Keeping score: One for The One
It’s funny when you read a study that confirms what you already know. A recent study by AP-NORC (Associated Press - National Opinion Research Center, located at the University of Chicago) of adults1 says that close to 90% of the people surveyed “have little or no trust in religious or spiritual leaders and 75% have hardly any confidence in organized religion in general”.
However, we are comfortable with being ‘spiritual’ as long as it’s separate from being religious. In the survey, “68% cite their dislike of organized religion as an important reason for why they don’t consider themselves religious”.

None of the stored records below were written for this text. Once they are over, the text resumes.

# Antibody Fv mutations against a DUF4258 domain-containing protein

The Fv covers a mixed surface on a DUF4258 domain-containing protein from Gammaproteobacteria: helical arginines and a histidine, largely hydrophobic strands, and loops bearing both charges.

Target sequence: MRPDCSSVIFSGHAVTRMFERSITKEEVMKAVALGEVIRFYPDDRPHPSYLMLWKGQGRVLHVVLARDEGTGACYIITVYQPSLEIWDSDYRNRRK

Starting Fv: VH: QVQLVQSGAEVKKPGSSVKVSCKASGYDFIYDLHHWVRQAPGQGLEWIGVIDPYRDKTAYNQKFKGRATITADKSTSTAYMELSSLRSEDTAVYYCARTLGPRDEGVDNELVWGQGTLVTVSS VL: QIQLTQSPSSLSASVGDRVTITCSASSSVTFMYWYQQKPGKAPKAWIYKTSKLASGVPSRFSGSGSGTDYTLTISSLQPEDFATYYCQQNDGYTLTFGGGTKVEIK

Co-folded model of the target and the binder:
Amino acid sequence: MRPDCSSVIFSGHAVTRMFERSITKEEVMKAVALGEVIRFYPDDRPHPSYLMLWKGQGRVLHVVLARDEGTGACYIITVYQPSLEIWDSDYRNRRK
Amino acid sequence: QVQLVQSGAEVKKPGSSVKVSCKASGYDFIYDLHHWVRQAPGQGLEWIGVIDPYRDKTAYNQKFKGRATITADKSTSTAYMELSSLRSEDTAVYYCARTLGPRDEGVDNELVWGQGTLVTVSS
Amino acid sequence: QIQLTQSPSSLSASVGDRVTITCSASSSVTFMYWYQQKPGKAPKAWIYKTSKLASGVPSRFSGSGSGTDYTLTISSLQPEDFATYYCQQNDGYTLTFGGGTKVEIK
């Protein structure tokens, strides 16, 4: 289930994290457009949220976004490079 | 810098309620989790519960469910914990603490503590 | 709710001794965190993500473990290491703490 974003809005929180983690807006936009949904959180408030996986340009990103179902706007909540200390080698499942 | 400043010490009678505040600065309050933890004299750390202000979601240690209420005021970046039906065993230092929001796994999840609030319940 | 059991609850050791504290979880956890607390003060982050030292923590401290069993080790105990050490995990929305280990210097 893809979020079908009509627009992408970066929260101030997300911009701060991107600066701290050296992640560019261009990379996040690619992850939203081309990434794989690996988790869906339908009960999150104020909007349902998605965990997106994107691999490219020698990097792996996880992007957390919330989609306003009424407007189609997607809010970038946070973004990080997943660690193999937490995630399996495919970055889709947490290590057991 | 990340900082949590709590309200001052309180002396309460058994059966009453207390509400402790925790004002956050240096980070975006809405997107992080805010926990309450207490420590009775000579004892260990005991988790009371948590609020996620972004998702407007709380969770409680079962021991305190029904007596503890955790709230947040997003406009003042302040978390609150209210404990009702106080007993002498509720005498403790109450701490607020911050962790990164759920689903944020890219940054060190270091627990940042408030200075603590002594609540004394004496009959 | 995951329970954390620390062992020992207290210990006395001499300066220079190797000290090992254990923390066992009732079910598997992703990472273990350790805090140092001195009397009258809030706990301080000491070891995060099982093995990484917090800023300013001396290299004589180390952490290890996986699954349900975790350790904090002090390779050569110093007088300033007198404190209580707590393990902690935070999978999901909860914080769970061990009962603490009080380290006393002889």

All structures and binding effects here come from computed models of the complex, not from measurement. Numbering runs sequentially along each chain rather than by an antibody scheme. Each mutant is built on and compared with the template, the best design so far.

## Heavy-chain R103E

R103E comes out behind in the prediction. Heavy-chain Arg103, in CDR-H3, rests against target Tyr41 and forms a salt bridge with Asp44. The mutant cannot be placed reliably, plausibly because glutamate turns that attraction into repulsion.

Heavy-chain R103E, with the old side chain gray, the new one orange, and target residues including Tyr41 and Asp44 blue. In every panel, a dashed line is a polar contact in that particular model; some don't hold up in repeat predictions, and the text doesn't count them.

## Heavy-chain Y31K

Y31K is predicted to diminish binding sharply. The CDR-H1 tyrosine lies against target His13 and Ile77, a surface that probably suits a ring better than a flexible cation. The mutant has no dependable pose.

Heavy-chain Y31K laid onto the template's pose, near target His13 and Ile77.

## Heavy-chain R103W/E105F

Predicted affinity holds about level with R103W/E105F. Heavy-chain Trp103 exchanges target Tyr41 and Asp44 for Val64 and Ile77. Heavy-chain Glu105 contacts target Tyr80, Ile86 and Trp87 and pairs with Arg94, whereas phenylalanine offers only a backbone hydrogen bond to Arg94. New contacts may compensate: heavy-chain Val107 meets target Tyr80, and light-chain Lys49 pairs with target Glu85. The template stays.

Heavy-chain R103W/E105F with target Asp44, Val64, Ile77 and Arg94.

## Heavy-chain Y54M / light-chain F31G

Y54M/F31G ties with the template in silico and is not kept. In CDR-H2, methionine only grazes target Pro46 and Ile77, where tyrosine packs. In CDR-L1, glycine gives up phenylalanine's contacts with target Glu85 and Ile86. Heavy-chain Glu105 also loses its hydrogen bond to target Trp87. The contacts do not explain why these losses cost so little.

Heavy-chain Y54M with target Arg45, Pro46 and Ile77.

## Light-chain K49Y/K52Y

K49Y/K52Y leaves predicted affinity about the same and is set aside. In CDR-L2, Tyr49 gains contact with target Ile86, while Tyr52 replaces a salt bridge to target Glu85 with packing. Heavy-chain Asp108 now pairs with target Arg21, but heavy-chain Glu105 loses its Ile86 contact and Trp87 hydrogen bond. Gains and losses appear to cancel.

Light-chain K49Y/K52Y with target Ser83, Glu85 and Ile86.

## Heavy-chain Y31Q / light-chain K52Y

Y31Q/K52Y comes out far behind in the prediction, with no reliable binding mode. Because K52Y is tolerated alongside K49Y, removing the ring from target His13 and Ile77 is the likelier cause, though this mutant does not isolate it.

This is where we find ourselves. And it’s not as if helpful books haven’t been written on the subject2 but not much has changed in all these years since I’ve felt that the Judaism I grew up with isn’t working for me. I wrote about these issues many years before in blogs about the Jewish community.
But, get this:
More than 4 in 10 adults with no religious affiliation believe in God or a high power, and two-thirds agree there are some things that can’t be explained by science or natural cause.
Score One for The One.
That which we can’t explain….we somehow know on a deeper level. It’s just that there’s too much noise in our everyday lives, and we need to be coaxed out of our grind and into a new and different kind of perception.
It can happen.
a study conducted in May with over 1,600 adults ages 18+ nationwide
see Ron Wolfson, Relational Judaism; Arthur Green, Radical Judaism.